Through the first and second World Wars, the Korean conflict and Vietnam, great songs were written and recorded supporting our troops in their epic battles. All of these aided in the memory of the fated soldiers whose lives were lost in these wars. Now with the Middle East wars being fought, we are responsible for making sure the people of today’s world are reminded to remember those who have fought and died in the 21st century wars.

Fortunately, Canada’s songwriters have continued to write songs showing their appreciation and love for the current men and women of the Canadian Armed Forces.

Some notable songs to check out, Terry Sumsion’s Highway of Heroes, Aaron Lines’ poignant Somebody’s Son, Dean Brody’s moving Brothers, Don Graham’s thought provoking Heart of a Hero, Julian Austin’s patriotic The Red and White, Terry Kelly’s A Pittance of Time and Jon Patterson’s emotive Hero, are shining examples.

A couple of Septembers ago a number of well known Canadian artists took to the recording studio during Canadian Country Music Week for a good cause - to donate their time and voices to the benefit single Standing Strong and True (For Tomorrow).  The song was written by Ron Irving, Lynda McKillip and Tom McKillip, and brings together some of Country music's finest talents. Some of the more notable artists on this venture included Aaron Pritchett, Beverley Mahood, Chad Brownlee, Chris Thorsteinson (Doc Walker), Diane Chase, Jamie Warren, Michelle Wright and Terri Clark, to name a few.

And that’s just the country market. Michael Buble recorded I’ll Be Seeing You, a World War Two song but fitting for the current wars. In a similar vein there’s Bryan Adams’ Remembrance Day.
Songs have always been and most likely always will be a practical way of honouring events of the past. A way to immortalize our heroes. So God bless the fallen and God bless the writers who remember them in their work.

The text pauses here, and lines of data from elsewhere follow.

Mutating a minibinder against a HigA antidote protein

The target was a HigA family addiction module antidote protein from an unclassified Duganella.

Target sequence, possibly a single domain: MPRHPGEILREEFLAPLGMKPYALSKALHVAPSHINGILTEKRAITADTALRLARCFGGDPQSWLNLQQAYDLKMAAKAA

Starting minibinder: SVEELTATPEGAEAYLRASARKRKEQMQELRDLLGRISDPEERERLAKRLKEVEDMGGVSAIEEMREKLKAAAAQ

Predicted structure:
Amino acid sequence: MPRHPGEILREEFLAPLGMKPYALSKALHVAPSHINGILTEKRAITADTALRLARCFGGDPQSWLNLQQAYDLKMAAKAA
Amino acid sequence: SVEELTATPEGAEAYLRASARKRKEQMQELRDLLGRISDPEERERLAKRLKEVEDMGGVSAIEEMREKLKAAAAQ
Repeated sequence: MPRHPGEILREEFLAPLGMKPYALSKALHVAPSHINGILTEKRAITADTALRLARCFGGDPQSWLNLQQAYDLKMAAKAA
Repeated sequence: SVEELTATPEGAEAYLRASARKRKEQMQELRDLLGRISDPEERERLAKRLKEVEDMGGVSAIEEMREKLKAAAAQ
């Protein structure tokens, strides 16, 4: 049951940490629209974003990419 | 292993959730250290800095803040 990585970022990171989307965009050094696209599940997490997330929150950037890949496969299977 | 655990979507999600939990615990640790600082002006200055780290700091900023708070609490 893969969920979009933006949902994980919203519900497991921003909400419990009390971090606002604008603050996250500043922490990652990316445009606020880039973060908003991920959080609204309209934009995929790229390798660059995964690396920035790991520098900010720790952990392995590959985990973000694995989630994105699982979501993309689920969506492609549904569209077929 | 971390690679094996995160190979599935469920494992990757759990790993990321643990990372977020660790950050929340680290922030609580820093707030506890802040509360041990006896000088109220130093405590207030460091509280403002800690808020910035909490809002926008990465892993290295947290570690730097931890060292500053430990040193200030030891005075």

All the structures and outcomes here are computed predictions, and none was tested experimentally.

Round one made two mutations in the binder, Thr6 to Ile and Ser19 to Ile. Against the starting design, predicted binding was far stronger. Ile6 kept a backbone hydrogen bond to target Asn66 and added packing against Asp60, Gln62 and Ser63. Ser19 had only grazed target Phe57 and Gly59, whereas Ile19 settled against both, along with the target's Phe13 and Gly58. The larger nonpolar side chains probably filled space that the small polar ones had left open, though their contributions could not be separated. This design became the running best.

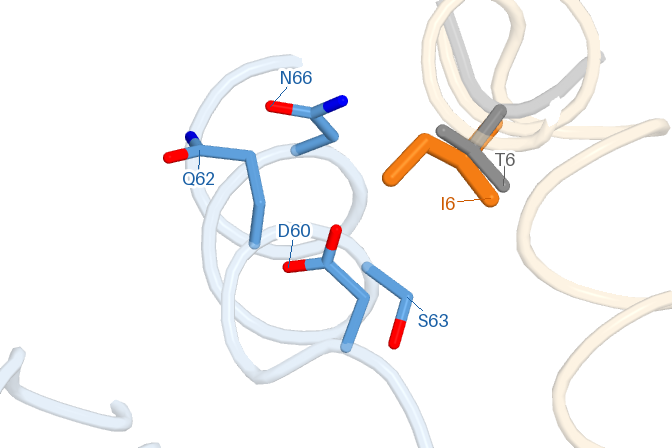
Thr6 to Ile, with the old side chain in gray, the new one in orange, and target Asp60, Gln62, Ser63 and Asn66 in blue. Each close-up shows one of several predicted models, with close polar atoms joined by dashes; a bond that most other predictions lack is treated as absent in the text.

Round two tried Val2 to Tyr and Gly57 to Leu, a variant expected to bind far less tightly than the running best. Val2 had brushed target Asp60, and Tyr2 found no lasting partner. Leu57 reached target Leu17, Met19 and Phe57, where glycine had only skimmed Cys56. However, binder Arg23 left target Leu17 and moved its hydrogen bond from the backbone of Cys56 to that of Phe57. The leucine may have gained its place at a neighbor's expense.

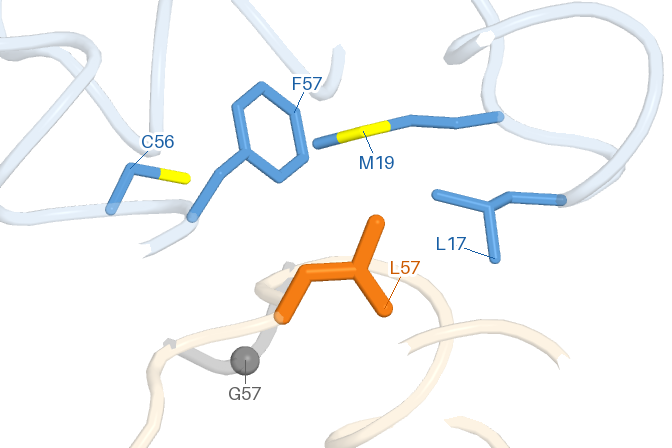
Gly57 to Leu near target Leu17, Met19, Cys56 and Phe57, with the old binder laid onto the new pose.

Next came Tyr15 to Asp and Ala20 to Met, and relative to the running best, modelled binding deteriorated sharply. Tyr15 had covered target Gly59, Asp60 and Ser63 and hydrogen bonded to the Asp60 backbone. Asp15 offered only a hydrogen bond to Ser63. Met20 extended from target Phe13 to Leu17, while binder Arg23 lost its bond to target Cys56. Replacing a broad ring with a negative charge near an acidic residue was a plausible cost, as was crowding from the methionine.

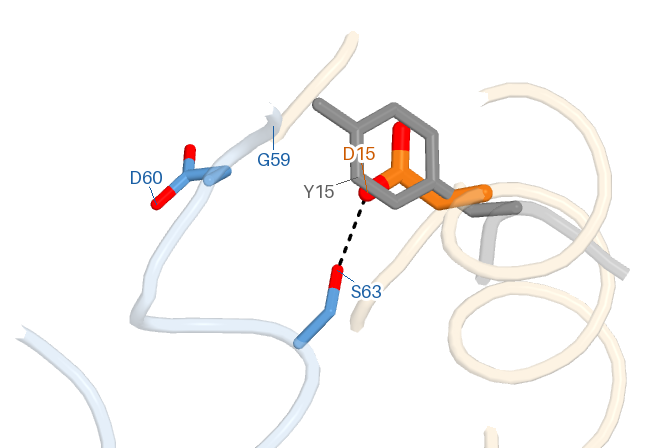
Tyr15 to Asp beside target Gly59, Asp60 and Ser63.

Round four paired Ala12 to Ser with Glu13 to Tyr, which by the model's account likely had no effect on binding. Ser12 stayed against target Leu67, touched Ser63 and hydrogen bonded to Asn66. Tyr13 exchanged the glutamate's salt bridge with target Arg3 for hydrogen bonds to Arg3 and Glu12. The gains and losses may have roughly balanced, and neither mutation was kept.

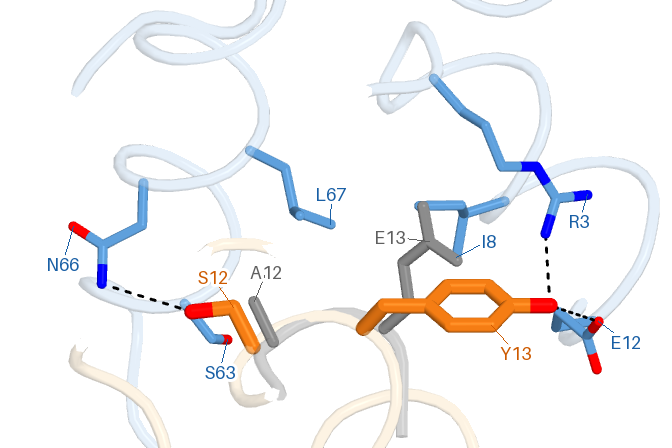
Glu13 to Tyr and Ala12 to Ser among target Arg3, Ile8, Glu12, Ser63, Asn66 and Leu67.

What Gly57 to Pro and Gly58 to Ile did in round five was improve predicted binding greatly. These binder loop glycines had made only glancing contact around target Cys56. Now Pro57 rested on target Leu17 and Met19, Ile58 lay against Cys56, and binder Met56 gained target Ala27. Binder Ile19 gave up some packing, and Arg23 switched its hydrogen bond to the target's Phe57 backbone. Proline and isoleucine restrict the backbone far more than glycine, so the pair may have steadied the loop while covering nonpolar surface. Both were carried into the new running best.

Canadian soldier Colonel John McCrae wrote his famous In Flanders Fields poem and it was published in Punch magazine anonymously in 1915, but in the index it named McCrae as the author. It is of course now a famous piece of work but I can’t help wondering if McCrae had written generations later what would it have become. I have a feeling it would been put to music and become even more ingrained in our psyches than it is now. When McCrae wrote those famous words Lest We Forget I’m not sure he realized how impactful those words would all these decades later.

As long as there is music on the radio, television, Internet and recordings, we in Canada, The Truth North Strong and Free, will never forget.

Editors Note: Please wear your poppy on November 11  – May We Never Forget.